Well, a director can take his Der Fliegende Holländer in any number of theatrical many directions: realism, religious or at least moral parable, love story, psychodrama or, as here, a story of unrelenting revenge. This rather gruesome Dmitri Tcherniakov staging, first seen at Bayreuth in 2021, is far from what you may expect and while gorgeously sung and the score played with vitality and power, it does not make for a particularly satisfying experience.

In that vast, sweeping overture a story is told. A child watches as his mother has sex with a man in an alleyway in a Nordic looking modern town; she is shunned by the community, the church, and the man she has loved (or at least had sex with) and her son finds her hanging from a noose from a warehouse hoist.

Our Dutchman (the son) has returned to the village and is half recognised by, Daland, who has been his mother’s “lover”. All of the incredible story telling by the Dutchman happens in a bar where he buys the drinks and is then invited to dine with Daland and his wife Mary.

Sung with gravitas, Nadine Weissmann’s Mary is possibly the only person in this strange grouping that has any understanding of what is going on. She leads the community singing (rather than spinning) and Senta is her wild child who takes over from her mother and stirs up the women until flouncing off as any good teenager would.

Cut to the “Guess Who’s Coming to Dinner” scene which is infuriatingly all performed in a modern conservatory of Daland’s house, the window bars of which block the singers much of the time. Senta falls head over heels for the Dutchman and Mary’s head falls into her hands in despair, realising what this is all going to lead to. Daland just seems more concerned with his bottle of liquor than the fate of his daughter.

In this sinister interpretation there is little to like about the portrayal of the Dutchman. We have a dark and near blood curdling performance by the remarkable Michael Volle, Satan sparking through his voice. Here is a hate and vengeance filled figure who shoots anyone in his way (literally) and burns down the village in his own Gotterdammerung moment. It is only shotgun wielding Mary who guns him down that ends the eternal quest for, well, redemption. The singing is bloody and full of rage. When he enters the town he looks up at where his mother hanged herself when he was a child. No wonder he has his thuggish crew burn the town to the ground.
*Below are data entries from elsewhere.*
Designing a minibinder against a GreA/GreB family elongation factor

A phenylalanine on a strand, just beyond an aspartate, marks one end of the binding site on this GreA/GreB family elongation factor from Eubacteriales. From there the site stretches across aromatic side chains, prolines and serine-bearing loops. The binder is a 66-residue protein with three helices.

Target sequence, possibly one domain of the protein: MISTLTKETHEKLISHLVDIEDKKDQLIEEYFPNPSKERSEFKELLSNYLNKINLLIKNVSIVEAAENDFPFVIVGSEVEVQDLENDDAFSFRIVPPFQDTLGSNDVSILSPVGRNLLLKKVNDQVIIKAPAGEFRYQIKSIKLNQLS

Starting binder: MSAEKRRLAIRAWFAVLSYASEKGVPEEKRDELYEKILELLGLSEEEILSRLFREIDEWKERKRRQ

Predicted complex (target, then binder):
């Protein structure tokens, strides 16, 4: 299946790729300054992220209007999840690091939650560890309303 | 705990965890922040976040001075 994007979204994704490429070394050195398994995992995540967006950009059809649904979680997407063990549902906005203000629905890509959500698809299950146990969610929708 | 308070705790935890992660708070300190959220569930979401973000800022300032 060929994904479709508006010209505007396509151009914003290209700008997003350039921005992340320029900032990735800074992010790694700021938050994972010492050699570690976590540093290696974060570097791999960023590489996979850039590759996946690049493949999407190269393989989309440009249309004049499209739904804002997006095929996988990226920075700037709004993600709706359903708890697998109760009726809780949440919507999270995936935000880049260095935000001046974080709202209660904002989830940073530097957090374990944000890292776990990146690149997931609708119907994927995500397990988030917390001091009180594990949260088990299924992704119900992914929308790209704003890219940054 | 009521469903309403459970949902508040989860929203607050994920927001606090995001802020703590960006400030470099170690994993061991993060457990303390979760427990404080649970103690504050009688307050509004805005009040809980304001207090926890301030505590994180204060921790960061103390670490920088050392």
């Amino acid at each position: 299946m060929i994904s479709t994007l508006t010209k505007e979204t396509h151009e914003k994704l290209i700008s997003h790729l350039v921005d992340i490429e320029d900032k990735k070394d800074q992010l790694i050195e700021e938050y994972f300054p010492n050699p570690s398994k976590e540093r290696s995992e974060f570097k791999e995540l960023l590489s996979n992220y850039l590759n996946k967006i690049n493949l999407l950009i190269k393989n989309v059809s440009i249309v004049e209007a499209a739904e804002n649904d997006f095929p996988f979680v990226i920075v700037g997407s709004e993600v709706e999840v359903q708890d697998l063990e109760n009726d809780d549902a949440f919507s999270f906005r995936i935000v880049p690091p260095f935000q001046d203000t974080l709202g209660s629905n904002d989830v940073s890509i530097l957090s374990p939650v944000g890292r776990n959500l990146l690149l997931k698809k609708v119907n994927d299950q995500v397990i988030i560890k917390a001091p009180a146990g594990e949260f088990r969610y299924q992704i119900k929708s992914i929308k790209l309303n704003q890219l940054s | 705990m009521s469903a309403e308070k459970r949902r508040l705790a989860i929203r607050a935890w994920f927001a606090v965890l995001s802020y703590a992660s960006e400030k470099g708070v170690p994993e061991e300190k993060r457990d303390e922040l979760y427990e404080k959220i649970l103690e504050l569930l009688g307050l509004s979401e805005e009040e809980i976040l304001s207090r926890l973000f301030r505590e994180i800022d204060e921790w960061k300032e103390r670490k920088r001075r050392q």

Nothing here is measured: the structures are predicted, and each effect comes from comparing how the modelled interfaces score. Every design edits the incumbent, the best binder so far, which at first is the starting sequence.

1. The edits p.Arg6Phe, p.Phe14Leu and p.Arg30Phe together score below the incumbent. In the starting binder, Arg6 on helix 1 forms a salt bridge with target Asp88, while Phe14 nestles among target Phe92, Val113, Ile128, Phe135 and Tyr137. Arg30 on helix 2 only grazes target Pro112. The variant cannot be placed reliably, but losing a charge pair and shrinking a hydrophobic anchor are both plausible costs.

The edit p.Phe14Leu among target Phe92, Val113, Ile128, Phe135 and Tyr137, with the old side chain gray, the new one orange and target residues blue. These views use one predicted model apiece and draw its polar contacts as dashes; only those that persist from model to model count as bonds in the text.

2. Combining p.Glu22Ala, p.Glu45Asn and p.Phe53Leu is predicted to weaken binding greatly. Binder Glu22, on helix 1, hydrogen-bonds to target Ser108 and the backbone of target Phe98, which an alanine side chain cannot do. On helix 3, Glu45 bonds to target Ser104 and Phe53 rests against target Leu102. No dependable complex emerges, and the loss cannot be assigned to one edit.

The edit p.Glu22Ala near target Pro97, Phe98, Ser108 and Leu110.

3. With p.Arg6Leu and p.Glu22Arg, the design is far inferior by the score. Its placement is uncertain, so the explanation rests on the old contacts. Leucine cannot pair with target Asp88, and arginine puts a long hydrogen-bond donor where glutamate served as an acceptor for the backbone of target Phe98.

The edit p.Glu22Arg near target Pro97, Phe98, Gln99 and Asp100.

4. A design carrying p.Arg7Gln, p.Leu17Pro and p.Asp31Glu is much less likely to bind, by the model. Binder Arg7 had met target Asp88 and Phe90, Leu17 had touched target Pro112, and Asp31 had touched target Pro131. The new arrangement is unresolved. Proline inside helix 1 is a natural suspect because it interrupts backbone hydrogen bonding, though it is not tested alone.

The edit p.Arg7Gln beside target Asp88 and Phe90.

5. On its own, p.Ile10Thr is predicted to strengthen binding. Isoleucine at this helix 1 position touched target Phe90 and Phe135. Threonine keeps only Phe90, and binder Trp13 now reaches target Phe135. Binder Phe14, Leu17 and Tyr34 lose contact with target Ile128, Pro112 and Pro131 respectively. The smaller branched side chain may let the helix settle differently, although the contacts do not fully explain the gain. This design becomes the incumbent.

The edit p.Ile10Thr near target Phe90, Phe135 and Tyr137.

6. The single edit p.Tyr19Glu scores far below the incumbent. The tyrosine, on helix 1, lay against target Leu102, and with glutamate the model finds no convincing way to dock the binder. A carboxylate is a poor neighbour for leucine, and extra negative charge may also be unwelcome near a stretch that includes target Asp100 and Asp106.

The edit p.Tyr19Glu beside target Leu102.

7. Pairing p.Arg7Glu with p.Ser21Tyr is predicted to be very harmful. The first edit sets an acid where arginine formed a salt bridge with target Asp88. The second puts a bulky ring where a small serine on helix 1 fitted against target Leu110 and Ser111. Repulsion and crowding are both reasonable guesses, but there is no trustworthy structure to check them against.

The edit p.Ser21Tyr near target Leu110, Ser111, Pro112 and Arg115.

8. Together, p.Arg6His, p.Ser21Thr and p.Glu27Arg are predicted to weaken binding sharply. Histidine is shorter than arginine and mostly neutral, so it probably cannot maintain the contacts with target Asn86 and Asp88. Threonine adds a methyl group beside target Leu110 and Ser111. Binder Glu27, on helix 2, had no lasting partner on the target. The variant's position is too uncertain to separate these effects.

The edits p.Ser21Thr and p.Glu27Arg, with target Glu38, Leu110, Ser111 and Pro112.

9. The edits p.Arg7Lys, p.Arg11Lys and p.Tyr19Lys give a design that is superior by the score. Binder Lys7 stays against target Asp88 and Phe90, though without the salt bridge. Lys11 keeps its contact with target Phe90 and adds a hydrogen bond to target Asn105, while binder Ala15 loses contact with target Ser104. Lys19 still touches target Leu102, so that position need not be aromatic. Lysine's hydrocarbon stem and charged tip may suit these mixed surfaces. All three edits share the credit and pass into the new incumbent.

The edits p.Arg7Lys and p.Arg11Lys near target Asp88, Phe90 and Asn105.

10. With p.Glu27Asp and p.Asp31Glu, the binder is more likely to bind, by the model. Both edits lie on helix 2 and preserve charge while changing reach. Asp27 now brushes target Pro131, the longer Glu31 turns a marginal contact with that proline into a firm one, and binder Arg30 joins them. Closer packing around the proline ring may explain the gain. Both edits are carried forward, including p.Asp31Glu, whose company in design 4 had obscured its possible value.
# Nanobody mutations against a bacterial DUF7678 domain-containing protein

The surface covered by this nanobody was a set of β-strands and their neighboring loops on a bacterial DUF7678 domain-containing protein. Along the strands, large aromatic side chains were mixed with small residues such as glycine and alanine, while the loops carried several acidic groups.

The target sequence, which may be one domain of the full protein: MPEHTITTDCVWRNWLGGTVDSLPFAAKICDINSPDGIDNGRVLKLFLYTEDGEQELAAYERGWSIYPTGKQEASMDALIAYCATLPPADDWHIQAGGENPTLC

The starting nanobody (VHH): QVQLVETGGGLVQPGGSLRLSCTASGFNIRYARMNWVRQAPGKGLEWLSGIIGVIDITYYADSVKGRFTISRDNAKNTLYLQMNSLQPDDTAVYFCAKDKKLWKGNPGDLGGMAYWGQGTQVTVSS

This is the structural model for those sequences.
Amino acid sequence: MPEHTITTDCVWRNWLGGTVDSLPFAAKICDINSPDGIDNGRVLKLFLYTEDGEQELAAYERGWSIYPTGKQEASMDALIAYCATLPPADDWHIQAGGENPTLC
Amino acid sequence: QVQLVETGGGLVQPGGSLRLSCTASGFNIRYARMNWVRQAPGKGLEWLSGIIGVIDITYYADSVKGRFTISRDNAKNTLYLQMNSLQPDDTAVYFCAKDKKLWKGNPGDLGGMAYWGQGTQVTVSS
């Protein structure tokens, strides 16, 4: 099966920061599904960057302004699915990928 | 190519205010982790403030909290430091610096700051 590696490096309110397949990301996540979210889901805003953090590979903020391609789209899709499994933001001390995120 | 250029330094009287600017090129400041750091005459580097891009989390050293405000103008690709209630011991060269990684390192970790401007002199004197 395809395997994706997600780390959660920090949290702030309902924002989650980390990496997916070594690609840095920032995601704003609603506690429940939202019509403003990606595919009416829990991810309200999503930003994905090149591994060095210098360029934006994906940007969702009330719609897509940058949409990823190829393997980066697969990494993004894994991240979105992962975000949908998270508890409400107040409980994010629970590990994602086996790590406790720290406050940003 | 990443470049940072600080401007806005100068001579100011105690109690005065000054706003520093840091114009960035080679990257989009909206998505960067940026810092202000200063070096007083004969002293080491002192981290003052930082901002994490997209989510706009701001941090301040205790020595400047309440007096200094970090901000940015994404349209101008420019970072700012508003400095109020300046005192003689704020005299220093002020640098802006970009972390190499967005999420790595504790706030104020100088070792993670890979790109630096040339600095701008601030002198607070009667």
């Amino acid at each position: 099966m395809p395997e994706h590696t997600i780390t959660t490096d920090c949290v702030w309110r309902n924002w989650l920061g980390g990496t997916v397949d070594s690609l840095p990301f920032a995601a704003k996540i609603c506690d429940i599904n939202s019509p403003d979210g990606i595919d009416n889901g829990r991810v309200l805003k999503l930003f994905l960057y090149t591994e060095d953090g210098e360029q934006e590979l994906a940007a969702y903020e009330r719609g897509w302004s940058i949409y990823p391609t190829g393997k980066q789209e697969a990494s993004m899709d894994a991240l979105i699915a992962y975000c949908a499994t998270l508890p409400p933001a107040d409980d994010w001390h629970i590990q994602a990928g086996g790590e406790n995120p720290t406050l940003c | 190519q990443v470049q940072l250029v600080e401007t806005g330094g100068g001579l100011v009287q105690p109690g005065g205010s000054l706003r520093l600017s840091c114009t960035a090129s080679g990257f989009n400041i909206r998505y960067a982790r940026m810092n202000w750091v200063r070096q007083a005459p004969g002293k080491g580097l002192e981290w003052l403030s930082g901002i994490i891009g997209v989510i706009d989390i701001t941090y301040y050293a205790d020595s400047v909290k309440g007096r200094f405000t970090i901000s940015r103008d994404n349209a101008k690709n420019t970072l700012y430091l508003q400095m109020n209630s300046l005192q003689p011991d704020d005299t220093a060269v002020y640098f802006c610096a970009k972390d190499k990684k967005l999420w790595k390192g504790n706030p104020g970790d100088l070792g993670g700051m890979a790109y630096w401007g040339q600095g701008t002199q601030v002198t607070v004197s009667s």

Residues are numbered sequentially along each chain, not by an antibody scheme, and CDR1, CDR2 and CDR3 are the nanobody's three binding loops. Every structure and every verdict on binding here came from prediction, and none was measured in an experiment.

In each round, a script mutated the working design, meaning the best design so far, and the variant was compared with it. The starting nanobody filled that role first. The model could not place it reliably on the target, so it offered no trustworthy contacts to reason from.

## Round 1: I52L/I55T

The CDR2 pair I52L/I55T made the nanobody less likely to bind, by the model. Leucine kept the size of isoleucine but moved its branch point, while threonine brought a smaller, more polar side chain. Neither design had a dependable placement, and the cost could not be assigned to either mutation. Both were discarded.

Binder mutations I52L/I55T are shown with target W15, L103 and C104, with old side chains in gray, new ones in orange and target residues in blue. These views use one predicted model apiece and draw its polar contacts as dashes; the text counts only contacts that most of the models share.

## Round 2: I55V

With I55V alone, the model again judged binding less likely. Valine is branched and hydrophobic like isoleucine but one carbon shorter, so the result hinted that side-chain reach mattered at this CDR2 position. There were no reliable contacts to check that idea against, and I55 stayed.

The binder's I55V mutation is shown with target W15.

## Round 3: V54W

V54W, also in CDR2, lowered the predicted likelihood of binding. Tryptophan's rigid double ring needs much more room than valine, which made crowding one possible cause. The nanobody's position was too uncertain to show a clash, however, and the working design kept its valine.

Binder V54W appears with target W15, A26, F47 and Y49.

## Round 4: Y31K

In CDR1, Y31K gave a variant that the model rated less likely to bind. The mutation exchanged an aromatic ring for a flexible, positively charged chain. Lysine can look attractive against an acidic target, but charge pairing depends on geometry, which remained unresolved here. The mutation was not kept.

In what is here a multi layered complex drawing of the role of Daland we have Georg Zeppenfeld who was the perfect balance of a singer and actor who commands a stage. His is a voice made for and adored by Bayreuth audiences and seemingly in whatever role he is cast.

What do you do with poor old Erik? Here Tomislav Mužek looks and sounds the antithesis to the damaged and brooding Dutchman in a handsomely sung excellent performance, his warm tenor voice aching with tenderness and confusion.

The delight of the night? It has to be Elisabeth Teige’s awesome and awe inspiring Senta. Vocally she just has it all and delivered moments that are the stuff of lifelong memory. The audience adored her and so they should. While the characterisation from Tcherniakov gave our Senta some hardly flattering theatrical requirements they were all delivered with panache. Not even permanently moving around cut-out buildings and tables and chairs being lugged around could take away from this fabulous singing. Her Elisabeth in this season’s Tannahuser is also sensational.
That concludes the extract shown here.